What you need to do ::
Print out each entry without alteration, and keep the pictures out.

[Data excerpts]

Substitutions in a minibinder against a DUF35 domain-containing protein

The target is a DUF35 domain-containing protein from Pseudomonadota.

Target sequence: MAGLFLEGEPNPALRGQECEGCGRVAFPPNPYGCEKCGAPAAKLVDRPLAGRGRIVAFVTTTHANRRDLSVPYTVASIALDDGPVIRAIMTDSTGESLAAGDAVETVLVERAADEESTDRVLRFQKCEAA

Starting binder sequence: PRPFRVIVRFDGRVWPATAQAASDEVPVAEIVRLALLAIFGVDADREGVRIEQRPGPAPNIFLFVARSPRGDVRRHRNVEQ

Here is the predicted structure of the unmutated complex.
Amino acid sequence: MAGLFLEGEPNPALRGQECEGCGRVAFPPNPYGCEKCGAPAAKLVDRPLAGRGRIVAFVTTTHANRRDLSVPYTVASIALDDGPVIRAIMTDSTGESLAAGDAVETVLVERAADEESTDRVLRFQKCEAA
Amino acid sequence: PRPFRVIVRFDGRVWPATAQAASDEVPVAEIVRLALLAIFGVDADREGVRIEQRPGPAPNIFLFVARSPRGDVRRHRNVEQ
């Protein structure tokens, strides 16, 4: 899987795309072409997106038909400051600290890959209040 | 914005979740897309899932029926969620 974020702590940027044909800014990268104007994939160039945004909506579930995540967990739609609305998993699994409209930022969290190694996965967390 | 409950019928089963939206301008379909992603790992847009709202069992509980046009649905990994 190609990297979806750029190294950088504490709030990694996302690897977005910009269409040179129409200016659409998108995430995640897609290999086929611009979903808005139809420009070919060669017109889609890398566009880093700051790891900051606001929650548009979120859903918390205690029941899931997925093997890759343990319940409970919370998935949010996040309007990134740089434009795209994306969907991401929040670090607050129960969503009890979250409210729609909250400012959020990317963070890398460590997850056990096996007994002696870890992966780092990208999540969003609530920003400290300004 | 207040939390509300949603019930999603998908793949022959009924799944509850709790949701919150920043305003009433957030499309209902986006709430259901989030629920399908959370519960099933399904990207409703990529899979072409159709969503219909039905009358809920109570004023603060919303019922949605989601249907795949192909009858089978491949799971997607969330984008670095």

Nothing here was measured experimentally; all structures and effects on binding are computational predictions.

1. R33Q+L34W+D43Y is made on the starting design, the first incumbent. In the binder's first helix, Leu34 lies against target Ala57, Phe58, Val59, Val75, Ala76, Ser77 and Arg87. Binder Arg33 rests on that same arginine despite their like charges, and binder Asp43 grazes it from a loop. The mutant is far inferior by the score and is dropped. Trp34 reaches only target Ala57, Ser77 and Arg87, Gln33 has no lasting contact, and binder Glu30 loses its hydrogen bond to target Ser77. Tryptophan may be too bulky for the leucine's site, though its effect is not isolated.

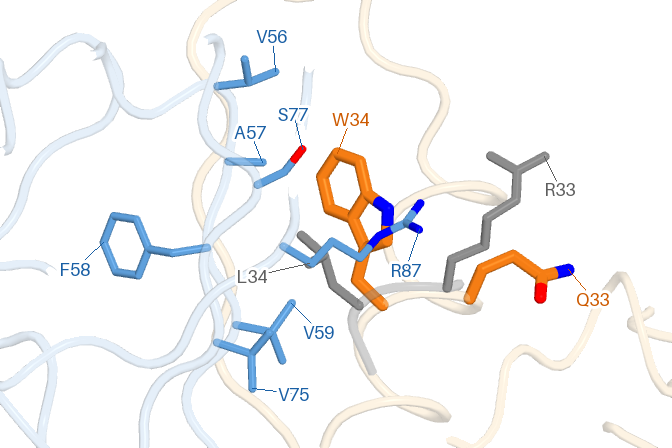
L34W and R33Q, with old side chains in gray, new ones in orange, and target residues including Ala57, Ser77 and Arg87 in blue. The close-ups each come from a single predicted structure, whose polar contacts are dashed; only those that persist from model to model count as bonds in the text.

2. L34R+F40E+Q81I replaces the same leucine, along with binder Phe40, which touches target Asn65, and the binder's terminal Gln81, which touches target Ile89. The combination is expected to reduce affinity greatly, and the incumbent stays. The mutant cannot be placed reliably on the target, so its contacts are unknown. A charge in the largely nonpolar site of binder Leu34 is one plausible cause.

Answer ::
Substitutions in a minibinder against a DUF35 domain-containing protein

The target is a DUF35 domain-containing protein from Pseudomonadota.

Target sequence: MAGLFLEGEPNPALRGQECEGCGRVAFPPNPYGCEKCGAPAAKLVDRPLAGRGRIVAFVTTTHANRRDLSVPYTVASIALDDGPVIRAIMTDSTGESLAAGDAVETVLVERAADEESTDRVLRFQKCEAA

Starting binder sequence: PRPFRVIVRFDGRVWPATAQAASDEVPVAEIVRLALLAIFGVDADREGVRIEQRPGPAPNIFLFVARSPRGDVRRHRNVEQ

Here is the predicted structure of the unmutated complex.
Amino acid sequence: MAGLFLEGEPNPALRGQECEGCGRVAFPPNPYGCEKCGAPAAKLVDRPLAGRGRIVAFVTTTHANRRDLSVPYTVASIALDDGPVIRAIMTDSTGESLAAGDAVETVLVERAADEESTDRVLRFQKCEAA
Amino acid sequence: PRPFRVIVRFDGRVWPATAQAASDEVPVAEIVRLALLAIFGVDADREGVRIEQRPGPAPNIFLFVARSPRGDVRRHRNVEQ
């Protein structure tokens, strides 16, 4: 899987795309072409997106038909400051600290890959209040 | 914005979740897309899932029926969620 974020702590940027044909800014990268104007994939160039945004909506579930995540967990739609609305998993699994409209930022969290190694996965967390 | 409950019928089963939206301008379909992603790992847009709202069992509980046009649905990994 190609990297979806750029190294950088504490709030990694996302690897977005910009269409040179129409200016659409998108995430995640897609290999086929611009979903808005139809420009070919060669017109889609890398566009880093700051790891900051606001929650548009979120859903918390205690029941899931997925093997890759343990319940409970919370998935949010996040309007990134740089434009795209994306969907991401929040670090607050129960969503009890979250409210729609909250400012959020990317963070890398460590997850056990096996007994002696870890992966780092990208999540969003609530920003400290300004 | 207040939390509300949603019930999603998908793949022959009924799944509850709790949701919150920043305003009433957030499309209902986006709430259901989030629920399908959370519960099933399904990207409703990529899979072409159709969503219909039905009358809920109570004023603060919303019922949605989601249907795949192909009858089978491949799971997607969330984008670095």

Nothing here was measured experimentally; all structures and effects on binding are computational predictions.

1. R33Q+L34W+D43Y is made on the starting design, the first incumbent. In the binder's first helix, Leu34 lies against target Ala57, Phe58, Val59, Val75, Ala76, Ser77 and Arg87. Binder Arg33 rests on that same arginine despite their like charges, and binder Asp43 grazes it from a loop. The mutant is far inferior by the score and is dropped. Trp34 reaches only target Ala57, Ser77 and Arg87, Gln33 has no lasting contact, and binder Glu30 loses its hydrogen bond to target Ser77. Tryptophan may be too bulky for the leucine's site, though its effect is not isolated.

L34W and R33Q, with old side chains in gray, new ones in orange, and target residues including Ala57, Ser77 and Arg87 in blue. The close-ups each come from a single predicted structure, whose polar contacts are dashed; only those that persist from model to model count as bonds in the text.

2. L34R+F40E+Q81I replaces the same leucine, along with binder Phe40, which touches target Asn65, and the binder's terminal Gln81, which touches target Ile89. The combination is expected to reduce affinity greatly, and the incumbent stays. The mutant cannot be placed reliably on the target, so its contacts are unknown. A charge in the largely nonpolar site of binder Leu34 is one plausible cause.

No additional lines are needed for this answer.